A federal judge on Monday ordered that two immigrants from Venezuela detained at the GEO detention facility in Aurora must be kept in the United States until they can have a court hearing next week.
U.S. District Judge Charlotte Sweeney granted a temporary restraining order against immigration officials on behalf of two men identified only by their initials as D.B.U., 32, and R.M.M., 25. Both are Venezuelan men who the American Civil Liberties Union argued are at “immediate risk” for removal to El Salvador under the Alien Enemies Act.
The Trump administration has declared an emergency and is bypassing normal immigration procedures to remove some Venezuelan immigrants.
Both men came to the U.S. to flee the Venezuelan gang Tren de Aragua, or TdA, and were not members of it, lawyers for the ACLU said. The federal government characterized them both as members of the gang because of a party they attended and their tattoos, according to court filings.
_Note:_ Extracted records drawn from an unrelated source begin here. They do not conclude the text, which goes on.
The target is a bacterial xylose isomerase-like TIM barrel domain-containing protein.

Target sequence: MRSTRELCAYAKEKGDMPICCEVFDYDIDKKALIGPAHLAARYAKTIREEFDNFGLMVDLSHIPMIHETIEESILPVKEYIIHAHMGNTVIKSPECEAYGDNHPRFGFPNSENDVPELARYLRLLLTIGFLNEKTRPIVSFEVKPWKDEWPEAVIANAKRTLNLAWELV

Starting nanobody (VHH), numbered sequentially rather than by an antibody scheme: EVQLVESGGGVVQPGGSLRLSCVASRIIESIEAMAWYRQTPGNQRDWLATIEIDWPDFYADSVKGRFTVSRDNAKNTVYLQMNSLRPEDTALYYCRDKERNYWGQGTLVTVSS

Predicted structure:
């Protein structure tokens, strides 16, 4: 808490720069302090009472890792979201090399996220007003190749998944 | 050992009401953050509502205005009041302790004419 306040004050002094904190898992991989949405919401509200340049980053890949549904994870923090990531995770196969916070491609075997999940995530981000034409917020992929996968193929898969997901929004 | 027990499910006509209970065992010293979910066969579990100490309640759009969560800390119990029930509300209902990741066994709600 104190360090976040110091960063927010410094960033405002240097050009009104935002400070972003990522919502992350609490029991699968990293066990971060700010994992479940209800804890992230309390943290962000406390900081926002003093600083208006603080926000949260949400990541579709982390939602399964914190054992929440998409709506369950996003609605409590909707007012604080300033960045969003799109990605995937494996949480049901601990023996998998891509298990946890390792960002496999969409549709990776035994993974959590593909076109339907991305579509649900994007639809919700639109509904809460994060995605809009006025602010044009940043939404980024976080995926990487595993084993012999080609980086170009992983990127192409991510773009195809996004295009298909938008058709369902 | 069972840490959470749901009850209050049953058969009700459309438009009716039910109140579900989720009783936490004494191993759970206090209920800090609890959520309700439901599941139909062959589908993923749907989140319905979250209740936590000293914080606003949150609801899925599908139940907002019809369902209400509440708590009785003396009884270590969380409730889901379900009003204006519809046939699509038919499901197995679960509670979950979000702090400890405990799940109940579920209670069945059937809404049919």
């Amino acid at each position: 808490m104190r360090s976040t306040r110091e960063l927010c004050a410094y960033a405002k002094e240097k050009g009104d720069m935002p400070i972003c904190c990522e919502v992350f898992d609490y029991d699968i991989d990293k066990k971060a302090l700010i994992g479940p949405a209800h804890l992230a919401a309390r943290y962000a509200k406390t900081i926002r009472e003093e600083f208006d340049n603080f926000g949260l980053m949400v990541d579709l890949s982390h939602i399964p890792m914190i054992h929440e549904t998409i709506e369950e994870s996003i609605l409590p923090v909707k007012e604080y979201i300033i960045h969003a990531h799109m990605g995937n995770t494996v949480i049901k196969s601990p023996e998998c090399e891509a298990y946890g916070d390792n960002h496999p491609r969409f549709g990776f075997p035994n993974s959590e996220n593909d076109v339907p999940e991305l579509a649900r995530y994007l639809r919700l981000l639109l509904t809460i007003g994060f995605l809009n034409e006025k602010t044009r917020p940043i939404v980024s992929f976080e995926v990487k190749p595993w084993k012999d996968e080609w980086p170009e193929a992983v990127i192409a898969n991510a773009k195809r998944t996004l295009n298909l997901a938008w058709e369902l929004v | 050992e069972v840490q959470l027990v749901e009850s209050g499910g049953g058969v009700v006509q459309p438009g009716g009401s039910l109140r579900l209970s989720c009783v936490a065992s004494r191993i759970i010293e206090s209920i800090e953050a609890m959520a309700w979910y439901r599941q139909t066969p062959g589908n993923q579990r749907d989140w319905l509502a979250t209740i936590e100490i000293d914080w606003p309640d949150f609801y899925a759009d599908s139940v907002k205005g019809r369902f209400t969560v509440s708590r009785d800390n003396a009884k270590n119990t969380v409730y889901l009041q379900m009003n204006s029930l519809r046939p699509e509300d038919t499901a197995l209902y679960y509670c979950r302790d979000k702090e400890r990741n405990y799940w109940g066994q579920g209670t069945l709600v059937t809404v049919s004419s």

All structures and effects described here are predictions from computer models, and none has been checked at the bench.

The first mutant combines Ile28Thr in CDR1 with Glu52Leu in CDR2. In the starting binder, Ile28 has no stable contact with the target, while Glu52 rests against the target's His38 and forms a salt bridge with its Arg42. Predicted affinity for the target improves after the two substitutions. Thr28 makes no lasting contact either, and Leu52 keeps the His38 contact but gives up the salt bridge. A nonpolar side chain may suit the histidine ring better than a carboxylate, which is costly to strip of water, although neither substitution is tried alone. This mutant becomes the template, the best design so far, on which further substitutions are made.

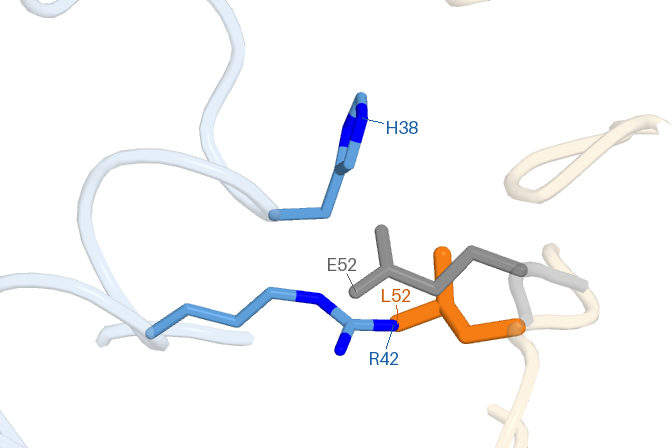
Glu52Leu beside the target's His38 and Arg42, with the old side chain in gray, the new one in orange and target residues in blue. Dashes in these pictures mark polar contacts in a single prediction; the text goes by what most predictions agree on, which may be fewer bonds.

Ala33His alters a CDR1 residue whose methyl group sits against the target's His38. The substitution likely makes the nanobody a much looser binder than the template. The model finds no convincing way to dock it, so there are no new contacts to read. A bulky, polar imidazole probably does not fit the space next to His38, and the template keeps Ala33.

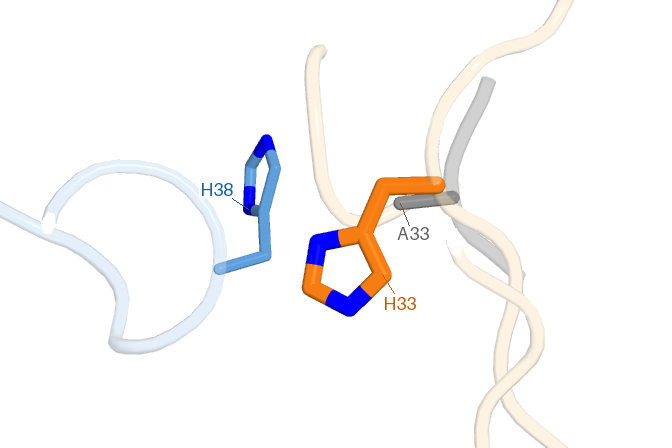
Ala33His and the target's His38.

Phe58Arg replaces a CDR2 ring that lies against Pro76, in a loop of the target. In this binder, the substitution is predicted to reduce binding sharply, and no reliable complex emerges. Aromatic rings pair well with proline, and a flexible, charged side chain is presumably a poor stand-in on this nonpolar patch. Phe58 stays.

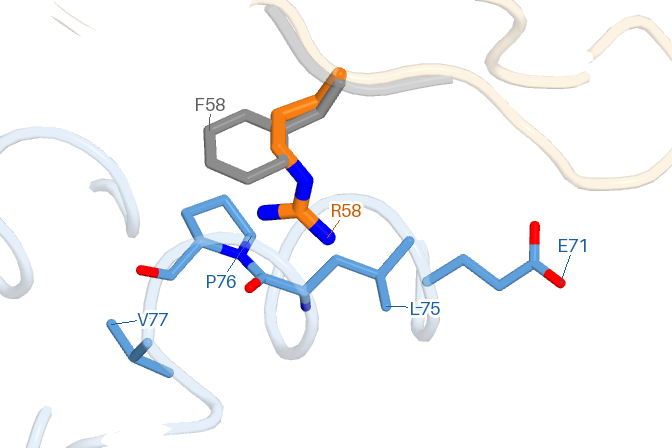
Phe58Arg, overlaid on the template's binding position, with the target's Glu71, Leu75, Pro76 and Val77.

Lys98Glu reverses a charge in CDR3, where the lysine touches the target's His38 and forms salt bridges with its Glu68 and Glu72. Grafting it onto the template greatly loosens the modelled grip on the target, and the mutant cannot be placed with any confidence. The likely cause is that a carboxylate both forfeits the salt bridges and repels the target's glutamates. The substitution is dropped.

The ACLU lawyers argued D.B.U. has a single tattoo, his niece’s name, which is unrelated to anything gang-related. He fled Venezuela because he was persecuted and imprisoned for political activity, his lawyers said. R.M.M. has a similar story and fled Venezuela after two family members were killed by members of TdA. His tattoos include his mother’s name, his birth year, a pattern, a religious symbol and a character from the board game Monopoly, according to court filings.
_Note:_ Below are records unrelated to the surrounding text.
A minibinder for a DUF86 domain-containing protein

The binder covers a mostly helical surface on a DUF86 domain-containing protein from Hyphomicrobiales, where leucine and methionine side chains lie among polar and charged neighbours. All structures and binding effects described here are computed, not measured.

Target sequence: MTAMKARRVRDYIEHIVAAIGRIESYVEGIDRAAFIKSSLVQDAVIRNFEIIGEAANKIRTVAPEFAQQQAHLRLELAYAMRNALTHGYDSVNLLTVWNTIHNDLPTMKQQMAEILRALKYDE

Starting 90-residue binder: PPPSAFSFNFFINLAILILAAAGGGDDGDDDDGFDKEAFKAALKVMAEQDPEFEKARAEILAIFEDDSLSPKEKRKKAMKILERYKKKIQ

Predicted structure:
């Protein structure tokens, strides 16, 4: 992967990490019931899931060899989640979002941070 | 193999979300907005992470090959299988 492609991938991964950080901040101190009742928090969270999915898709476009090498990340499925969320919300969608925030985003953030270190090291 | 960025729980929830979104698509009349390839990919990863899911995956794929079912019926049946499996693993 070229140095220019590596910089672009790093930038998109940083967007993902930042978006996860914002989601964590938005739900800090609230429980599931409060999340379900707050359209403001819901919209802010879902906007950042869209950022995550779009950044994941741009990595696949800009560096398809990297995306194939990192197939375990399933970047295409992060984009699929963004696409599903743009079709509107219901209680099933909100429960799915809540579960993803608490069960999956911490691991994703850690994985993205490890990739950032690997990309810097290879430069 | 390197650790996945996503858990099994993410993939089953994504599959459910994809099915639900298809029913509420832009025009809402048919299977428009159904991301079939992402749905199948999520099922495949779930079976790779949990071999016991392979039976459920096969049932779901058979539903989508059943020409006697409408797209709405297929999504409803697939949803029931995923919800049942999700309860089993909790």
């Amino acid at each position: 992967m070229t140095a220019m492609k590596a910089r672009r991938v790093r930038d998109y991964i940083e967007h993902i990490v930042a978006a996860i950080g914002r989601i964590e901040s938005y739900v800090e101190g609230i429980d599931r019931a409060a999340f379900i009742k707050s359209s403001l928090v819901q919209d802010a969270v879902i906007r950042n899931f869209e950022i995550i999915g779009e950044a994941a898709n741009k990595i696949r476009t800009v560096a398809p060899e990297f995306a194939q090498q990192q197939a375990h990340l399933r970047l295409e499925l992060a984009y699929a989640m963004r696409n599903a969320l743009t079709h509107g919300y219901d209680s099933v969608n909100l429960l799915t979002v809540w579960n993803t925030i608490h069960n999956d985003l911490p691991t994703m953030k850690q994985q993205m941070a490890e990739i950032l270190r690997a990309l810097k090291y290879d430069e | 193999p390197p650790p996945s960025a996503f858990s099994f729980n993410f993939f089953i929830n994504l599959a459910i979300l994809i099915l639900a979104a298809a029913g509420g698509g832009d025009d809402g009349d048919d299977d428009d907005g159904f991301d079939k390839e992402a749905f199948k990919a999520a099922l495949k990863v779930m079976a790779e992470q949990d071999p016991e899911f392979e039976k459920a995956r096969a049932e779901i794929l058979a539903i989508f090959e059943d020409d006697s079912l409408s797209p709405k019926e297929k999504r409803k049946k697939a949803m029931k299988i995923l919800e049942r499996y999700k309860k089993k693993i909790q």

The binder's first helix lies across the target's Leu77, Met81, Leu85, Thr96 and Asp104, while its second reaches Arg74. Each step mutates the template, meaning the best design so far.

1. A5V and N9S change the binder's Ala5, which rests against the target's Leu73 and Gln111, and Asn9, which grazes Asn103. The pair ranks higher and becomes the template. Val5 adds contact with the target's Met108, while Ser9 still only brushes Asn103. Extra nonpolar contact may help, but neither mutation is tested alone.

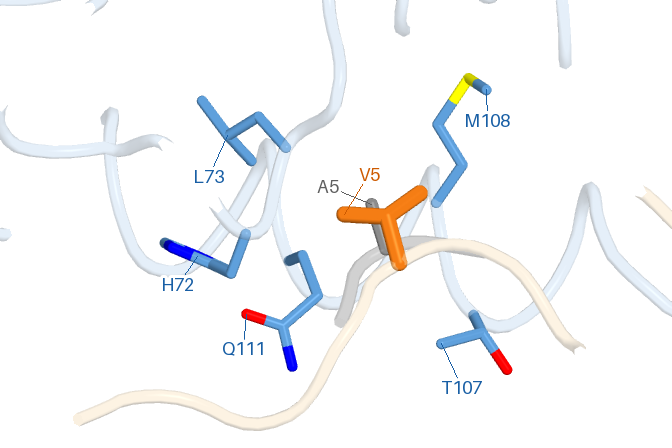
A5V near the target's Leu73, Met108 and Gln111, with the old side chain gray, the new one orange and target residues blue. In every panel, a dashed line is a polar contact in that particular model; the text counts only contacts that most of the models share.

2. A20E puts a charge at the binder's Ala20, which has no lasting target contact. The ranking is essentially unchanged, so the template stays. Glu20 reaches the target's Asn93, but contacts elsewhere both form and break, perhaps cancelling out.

“But they have nothing to do with Tren de Aragua,” his lawyers said in their original request for a restraining order.
Last week, a Texas judge blocked the deportation of several suspected Venezuelan gang members to an El Salvadoran prison, but the U.S. Supreme Court lifted that order. The high court did, however, say unanimously that the detainees deserved notice that they were being removed under the Alien Enemies Act and an opportunity to challenge their deportations under U.S. due process before they were moved out of the country.
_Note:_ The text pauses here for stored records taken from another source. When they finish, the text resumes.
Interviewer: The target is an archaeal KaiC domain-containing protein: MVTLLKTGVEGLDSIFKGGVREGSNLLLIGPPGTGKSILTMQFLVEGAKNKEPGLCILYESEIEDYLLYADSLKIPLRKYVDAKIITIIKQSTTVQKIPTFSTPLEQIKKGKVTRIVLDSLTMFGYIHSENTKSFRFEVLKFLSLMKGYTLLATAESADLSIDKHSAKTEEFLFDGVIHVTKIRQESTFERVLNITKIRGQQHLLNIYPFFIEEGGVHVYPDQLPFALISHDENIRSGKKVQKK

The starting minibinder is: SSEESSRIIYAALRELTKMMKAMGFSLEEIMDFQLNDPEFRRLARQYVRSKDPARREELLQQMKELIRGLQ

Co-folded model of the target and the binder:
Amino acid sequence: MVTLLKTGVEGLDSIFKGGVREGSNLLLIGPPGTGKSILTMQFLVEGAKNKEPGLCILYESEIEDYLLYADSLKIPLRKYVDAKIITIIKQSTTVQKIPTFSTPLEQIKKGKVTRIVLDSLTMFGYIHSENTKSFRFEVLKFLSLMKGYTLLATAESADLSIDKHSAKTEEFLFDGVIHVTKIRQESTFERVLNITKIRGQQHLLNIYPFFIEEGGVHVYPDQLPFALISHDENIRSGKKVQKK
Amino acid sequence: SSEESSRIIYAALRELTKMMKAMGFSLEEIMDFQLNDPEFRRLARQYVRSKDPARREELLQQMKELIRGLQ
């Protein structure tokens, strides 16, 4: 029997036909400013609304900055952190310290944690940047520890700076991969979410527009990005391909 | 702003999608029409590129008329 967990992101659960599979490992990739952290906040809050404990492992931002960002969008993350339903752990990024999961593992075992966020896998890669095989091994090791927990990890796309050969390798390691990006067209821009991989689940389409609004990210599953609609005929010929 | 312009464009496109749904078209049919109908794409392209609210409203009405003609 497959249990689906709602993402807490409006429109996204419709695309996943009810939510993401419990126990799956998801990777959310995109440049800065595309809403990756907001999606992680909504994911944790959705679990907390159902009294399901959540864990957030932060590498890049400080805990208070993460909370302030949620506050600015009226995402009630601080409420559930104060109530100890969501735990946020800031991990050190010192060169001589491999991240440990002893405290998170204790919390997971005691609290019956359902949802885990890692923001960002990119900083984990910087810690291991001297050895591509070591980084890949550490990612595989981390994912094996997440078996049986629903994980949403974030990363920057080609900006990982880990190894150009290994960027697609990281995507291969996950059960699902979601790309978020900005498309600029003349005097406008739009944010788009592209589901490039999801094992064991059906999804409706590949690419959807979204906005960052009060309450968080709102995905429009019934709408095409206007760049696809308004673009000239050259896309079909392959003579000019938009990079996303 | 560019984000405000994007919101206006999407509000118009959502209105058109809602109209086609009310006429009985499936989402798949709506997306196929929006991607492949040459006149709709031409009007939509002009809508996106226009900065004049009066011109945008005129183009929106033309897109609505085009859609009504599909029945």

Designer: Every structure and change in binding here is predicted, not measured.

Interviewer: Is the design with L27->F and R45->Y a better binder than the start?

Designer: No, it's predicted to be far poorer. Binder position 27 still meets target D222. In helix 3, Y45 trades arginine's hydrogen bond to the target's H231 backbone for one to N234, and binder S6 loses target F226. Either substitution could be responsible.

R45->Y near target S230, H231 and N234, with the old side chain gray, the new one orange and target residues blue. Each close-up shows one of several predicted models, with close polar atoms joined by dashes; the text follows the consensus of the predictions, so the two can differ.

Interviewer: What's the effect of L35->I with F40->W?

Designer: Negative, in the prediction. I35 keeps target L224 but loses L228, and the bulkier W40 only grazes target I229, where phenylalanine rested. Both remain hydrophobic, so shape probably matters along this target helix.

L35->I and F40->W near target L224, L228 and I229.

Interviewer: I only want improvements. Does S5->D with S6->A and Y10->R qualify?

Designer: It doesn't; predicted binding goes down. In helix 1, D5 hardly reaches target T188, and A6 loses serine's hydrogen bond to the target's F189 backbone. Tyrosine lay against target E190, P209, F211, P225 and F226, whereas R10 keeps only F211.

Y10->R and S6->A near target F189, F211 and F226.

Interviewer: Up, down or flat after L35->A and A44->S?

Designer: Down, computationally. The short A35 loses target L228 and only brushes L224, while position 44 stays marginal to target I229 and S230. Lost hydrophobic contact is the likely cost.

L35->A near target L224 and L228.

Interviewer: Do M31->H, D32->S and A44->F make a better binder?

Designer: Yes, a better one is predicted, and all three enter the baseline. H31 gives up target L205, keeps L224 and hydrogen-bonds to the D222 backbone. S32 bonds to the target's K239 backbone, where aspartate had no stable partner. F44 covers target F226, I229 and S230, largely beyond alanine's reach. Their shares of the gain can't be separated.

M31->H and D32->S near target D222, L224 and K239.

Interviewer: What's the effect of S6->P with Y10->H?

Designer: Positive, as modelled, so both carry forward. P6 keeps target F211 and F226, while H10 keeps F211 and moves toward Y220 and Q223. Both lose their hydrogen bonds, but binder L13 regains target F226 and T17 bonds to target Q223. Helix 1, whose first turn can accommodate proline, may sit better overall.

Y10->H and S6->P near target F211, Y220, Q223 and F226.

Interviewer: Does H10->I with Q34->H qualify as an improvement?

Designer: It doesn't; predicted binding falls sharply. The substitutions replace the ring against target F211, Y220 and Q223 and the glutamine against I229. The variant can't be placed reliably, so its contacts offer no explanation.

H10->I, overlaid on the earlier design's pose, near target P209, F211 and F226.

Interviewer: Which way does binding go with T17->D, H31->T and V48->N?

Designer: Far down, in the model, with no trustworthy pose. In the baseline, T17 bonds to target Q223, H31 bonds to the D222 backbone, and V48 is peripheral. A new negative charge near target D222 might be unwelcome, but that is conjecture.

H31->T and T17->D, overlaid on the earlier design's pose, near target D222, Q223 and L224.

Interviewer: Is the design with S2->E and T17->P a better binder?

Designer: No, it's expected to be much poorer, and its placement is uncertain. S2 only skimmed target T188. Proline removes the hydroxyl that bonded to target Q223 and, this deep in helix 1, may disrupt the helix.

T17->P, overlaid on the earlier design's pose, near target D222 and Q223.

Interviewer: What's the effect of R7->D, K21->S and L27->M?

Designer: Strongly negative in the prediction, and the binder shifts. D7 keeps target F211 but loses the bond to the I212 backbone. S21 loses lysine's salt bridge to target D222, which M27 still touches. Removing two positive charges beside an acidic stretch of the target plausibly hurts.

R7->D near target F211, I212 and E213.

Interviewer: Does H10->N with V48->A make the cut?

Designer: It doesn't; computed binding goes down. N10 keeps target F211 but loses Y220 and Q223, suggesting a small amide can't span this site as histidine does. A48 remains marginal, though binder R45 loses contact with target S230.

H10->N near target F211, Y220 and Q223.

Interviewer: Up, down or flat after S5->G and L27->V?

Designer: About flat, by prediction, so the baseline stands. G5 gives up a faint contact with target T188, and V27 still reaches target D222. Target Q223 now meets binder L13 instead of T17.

The Salvadoran prisons are infamous for abuse.
“Experts on El Salvador have also explained how those removed there face grave harm and torture at the Salvadoran Terrorism Confinement Center (“CECOT”), including electric shocks, beating, waterboarding, and use of implements of torture on detainees’ fingers,” according to the Colorado court filing. “These abusive conditions are life threatening, as demonstrated by the hundreds of people who have died in Salvadoran prisons. Worse, those removed and detained at CECOT face indefinite detention.”
Sweeney scheduled a hearing on the case for next week. The Colorado filing is part of a larger class action effort the ACLU is taking on behalf of Venezuelan detainees across the country.
“The government has secretly rushed the men out of the country and has provided petitioners with no information about the class,” the Colorado filing said. “But evidence since the flights on March 15 increasingly shows that many class members removed to El Salvador are not “members” of TdA; many have no ties to TdA at all.”
ACLU of Colorado lawyers continued, “the false accusations are particularly devastating given petitioners’ strong claims for relief under our immigration laws.”
A spokesperson for the U.S. Department of Homeland Security didn’t immediately respond to a request for comment, nor did a spokesperson at the Colorado U.S. Attorney’s Office.